• What is required
Transcribe the records exactly. Pictures do not belong in the transcription.

• Exercise material
———
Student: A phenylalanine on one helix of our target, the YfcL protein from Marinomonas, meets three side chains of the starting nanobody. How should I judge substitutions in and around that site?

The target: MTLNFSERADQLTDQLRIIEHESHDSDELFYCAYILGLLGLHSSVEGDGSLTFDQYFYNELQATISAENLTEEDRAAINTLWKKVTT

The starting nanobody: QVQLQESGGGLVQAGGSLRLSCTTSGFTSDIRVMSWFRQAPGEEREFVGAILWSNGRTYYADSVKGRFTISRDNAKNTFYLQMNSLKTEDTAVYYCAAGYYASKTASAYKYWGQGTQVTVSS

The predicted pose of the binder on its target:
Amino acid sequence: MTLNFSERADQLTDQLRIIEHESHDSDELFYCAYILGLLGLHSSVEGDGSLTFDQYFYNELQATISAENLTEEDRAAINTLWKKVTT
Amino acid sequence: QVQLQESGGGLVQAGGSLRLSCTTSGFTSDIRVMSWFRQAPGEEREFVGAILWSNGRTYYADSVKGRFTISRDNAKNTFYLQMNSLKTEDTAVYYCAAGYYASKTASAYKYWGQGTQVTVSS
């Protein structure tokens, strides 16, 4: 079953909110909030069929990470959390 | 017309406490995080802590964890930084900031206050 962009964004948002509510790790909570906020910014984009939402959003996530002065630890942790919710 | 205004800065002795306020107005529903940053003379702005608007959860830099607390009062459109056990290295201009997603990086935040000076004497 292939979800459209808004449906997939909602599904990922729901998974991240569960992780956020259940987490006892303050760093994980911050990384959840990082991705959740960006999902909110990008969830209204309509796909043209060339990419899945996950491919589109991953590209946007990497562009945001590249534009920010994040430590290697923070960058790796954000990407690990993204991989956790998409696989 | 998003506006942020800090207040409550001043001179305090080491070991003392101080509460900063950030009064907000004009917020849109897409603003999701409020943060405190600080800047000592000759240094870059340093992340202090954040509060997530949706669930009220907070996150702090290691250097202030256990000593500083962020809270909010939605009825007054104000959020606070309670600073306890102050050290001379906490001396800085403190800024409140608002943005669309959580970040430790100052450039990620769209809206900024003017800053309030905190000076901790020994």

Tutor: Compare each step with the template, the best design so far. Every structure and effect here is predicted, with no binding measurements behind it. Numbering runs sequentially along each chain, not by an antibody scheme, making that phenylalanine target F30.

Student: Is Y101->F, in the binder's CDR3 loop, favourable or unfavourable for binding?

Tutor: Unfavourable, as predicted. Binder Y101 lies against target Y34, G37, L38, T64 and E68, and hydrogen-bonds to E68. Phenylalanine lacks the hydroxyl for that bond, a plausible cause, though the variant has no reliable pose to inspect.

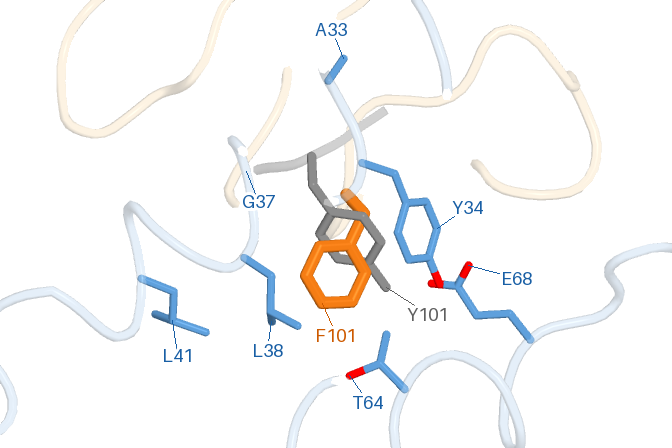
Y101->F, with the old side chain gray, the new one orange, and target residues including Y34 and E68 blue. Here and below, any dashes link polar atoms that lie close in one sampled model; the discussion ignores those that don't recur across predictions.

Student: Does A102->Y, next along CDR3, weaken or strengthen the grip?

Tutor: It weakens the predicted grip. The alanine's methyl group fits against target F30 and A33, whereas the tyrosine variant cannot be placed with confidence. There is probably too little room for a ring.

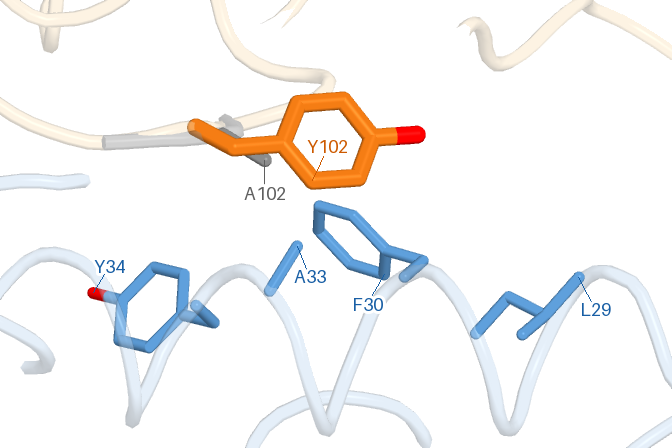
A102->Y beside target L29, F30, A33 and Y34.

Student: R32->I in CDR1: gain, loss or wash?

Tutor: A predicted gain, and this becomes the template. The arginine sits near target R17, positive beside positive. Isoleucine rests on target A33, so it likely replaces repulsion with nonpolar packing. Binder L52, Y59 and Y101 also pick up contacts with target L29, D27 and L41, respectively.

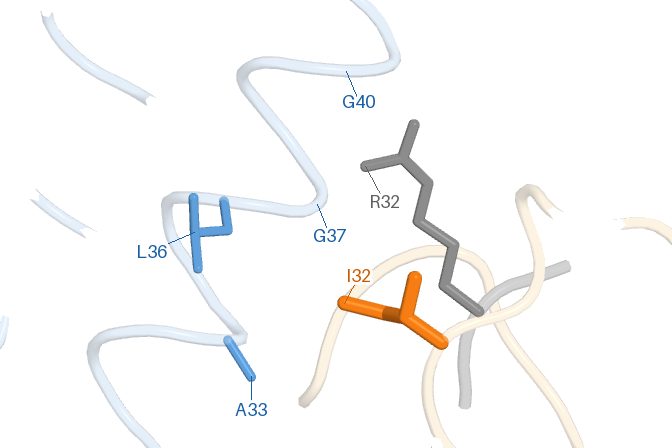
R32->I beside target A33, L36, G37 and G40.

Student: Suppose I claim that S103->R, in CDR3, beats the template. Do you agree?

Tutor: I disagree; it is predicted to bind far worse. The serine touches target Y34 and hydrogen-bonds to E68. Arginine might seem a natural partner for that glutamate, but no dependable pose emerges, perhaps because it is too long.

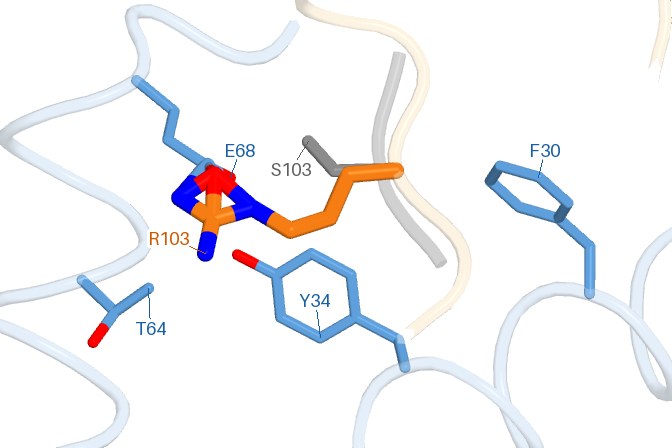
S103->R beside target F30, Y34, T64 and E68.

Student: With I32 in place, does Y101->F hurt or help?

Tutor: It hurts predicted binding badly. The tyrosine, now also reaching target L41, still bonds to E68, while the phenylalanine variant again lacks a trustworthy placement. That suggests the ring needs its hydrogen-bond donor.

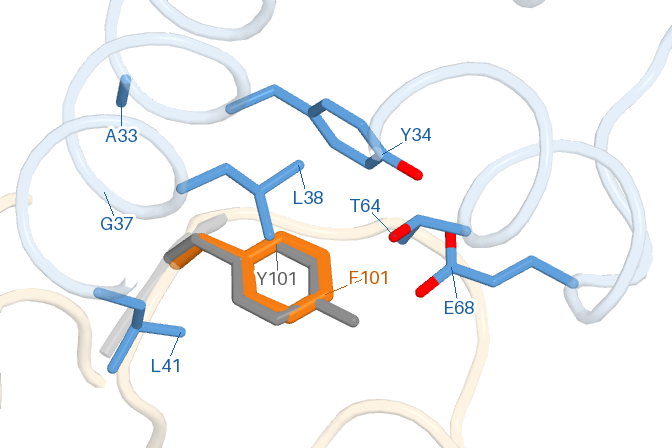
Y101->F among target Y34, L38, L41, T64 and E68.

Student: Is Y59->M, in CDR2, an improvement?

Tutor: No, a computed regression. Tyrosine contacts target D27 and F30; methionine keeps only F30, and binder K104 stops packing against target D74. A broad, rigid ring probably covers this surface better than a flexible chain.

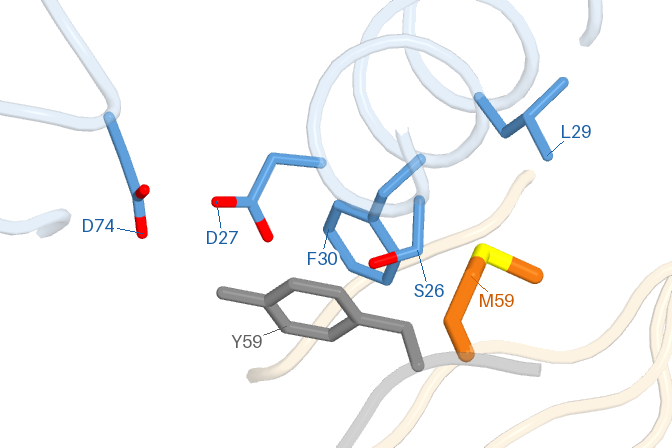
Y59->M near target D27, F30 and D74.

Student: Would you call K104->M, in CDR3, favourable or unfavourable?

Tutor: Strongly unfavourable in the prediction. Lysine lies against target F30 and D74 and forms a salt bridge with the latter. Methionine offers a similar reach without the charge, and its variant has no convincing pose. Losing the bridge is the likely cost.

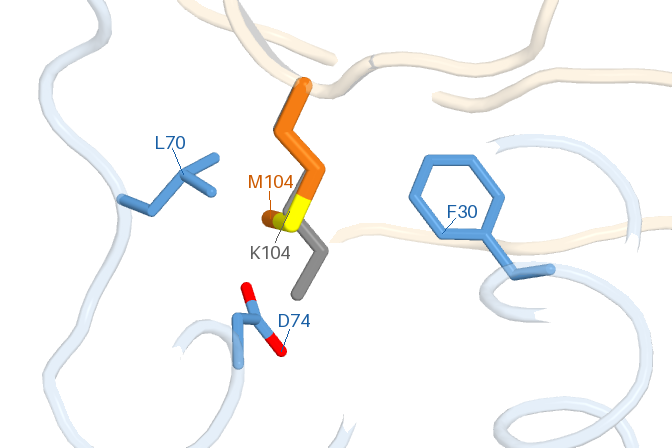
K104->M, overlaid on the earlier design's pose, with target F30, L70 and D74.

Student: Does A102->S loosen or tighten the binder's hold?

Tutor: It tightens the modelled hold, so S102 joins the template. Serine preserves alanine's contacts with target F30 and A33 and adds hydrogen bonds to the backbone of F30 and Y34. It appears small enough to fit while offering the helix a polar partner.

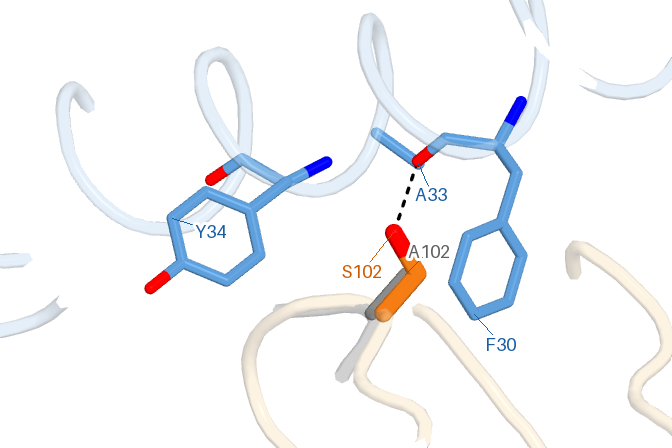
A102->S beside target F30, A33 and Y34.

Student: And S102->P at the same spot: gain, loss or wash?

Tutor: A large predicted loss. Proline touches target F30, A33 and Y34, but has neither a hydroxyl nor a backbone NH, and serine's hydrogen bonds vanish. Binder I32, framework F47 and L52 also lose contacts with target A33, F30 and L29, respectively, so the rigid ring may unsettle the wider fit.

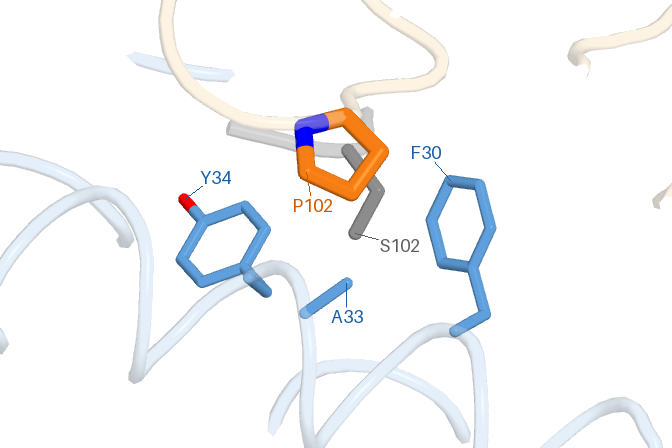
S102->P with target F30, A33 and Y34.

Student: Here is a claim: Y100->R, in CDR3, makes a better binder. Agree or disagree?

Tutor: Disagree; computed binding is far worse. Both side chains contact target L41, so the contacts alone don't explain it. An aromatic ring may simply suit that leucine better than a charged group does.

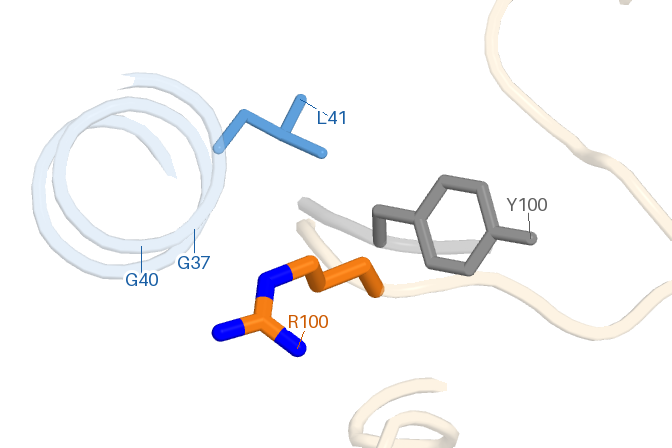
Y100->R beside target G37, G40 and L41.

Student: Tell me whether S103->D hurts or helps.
———
• Result
Student: A phenylalanine on one helix of our target, the YfcL protein from Marinomonas, meets three side chains of the starting nanobody. How should I judge substitutions in and around that site?

The target: MTLNFSERADQLTDQLRIIEHESHDSDELFYCAYILGLLGLHSSVEGDGSLTFDQYFYNELQATISAENLTEEDRAAINTLWKKVTT

The starting nanobody: QVQLQESGGGLVQAGGSLRLSCTTSGFTSDIRVMSWFRQAPGEEREFVGAILWSNGRTYYADSVKGRFTISRDNAKNTFYLQMNSLKTEDTAVYYCAAGYYASKTASAYKYWGQGTQVTVSS

The predicted pose of the binder on its target:
Amino acid sequence: MTLNFSERADQLTDQLRIIEHESHDSDELFYCAYILGLLGLHSSVEGDGSLTFDQYFYNELQATISAENLTEEDRAAINTLWKKVTT
Amino acid sequence: QVQLQESGGGLVQAGGSLRLSCTTSGFTSDIRVMSWFRQAPGEEREFVGAILWSNGRTYYADSVKGRFTISRDNAKNTFYLQMNSLKTEDTAVYYCAAGYYASKTASAYKYWGQGTQVTVSS
């Protein structure tokens, strides 16, 4: 079953909110909030069929990470959390 | 017309406490995080802590964890930084900031206050 962009964004948002509510790790909570906020910014984009939402959003996530002065630890942790919710 | 205004800065002795306020107005529903940053003379702005608007959860830099607390009062459109056990290295201009997603990086935040000076004497 292939979800459209808004449906997939909602599904990922729901998974991240569960992780956020259940987490006892303050760093994980911050990384959840990082991705959740960006999902909110990008969830209204309509796909043209060339990419899945996950491919589109991953590209946007990497562009945001590249534009920010994040430590290697923070960058790796954000990407690990993204991989956790998409696989 | 998003506006942020800090207040409550001043001179305090080491070991003392101080509460900063950030009064907000004009917020849109897409603003999701409020943060405190600080800047000592000759240094870059340093992340202090954040509060997530949706669930009220907070996150702090290691250097202030256990000593500083962020809270909010939605009825007054104000959020606070309670600073306890102050050290001379906490001396800085403190800024409140608002943005669309959580970040430790100052450039990620769209809206900024003017800053309030905190000076901790020994």

Tutor: Compare each step with the template, the best design so far. Every structure and effect here is predicted, with no binding measurements behind it. Numbering runs sequentially along each chain, not by an antibody scheme, making that phenylalanine target F30.

Student: Is Y101->F, in the binder's CDR3 loop, favourable or unfavourable for binding?

Tutor: Unfavourable, as predicted. Binder Y101 lies against target Y34, G37, L38, T64 and E68, and hydrogen-bonds to E68. Phenylalanine lacks the hydroxyl for that bond, a plausible cause, though the variant has no reliable pose to inspect.

Y101->F, with the old side chain gray, the new one orange, and target residues including Y34 and E68 blue. Here and below, any dashes link polar atoms that lie close in one sampled model; the discussion ignores those that don't recur across predictions.

Student: Does A102->Y, next along CDR3, weaken or strengthen the grip?

Tutor: It weakens the predicted grip. The alanine's methyl group fits against target F30 and A33, whereas the tyrosine variant cannot be placed with confidence. There is probably too little room for a ring.

A102->Y beside target L29, F30, A33 and Y34.

Student: R32->I in CDR1: gain, loss or wash?

Tutor: A predicted gain, and this becomes the template. The arginine sits near target R17, positive beside positive. Isoleucine rests on target A33, so it likely replaces repulsion with nonpolar packing. Binder L52, Y59 and Y101 also pick up contacts with target L29, D27 and L41, respectively.

R32->I beside target A33, L36, G37 and G40.

Student: Suppose I claim that S103->R, in CDR3, beats the template. Do you agree?

Tutor: I disagree; it is predicted to bind far worse. The serine touches target Y34 and hydrogen-bonds to E68. Arginine might seem a natural partner for that glutamate, but no dependable pose emerges, perhaps because it is too long.

S103->R beside target F30, Y34, T64 and E68.

Student: With I32 in place, does Y101->F hurt or help?

Tutor: It hurts predicted binding badly. The tyrosine, now also reaching target L41, still bonds to E68, while the phenylalanine variant again lacks a trustworthy placement. That suggests the ring needs its hydrogen-bond donor.

Y101->F among target Y34, L38, L41, T64 and E68.

Student: Is Y59->M, in CDR2, an improvement?

Tutor: No, a computed regression. Tyrosine contacts target D27 and F30; methionine keeps only F30, and binder K104 stops packing against target D74. A broad, rigid ring probably covers this surface better than a flexible chain.

Y59->M near target D27, F30 and D74.

Student: Would you call K104->M, in CDR3, favourable or unfavourable?

Tutor: Strongly unfavourable in the prediction. Lysine lies against target F30 and D74 and forms a salt bridge with the latter. Methionine offers a similar reach without the charge, and its variant has no convincing pose. Losing the bridge is the likely cost.

K104->M, overlaid on the earlier design's pose, with target F30, L70 and D74.

Student: Does A102->S loosen or tighten the binder's hold?

Tutor: It tightens the modelled hold, so S102 joins the template. Serine preserves alanine's contacts with target F30 and A33 and adds hydrogen bonds to the backbone of F30 and Y34. It appears small enough to fit while offering the helix a polar partner.

A102->S beside target F30, A33 and Y34.

Student: And S102->P at the same spot: gain, loss or wash?

Tutor: A large predicted loss. Proline touches target F30, A33 and Y34, but has neither a hydroxyl nor a backbone NH, and serine's hydrogen bonds vanish. Binder I32, framework F47 and L52 also lose contacts with target A33, F30 and L29, respectively, so the rigid ring may unsettle the wider fit.

S102->P with target F30, A33 and Y34.

Student: Here is a claim: Y100->R, in CDR3, makes a better binder. Agree or disagree?

Tutor: Disagree; computed binding is far worse. Both side chains contact target L41, so the contacts alone don't explain it. An aromatic ring may simply suit that leucine better than a charged group does.

Y100->R beside target G37, G40 and L41.

Student: Tell me whether S103->D hurts or helps.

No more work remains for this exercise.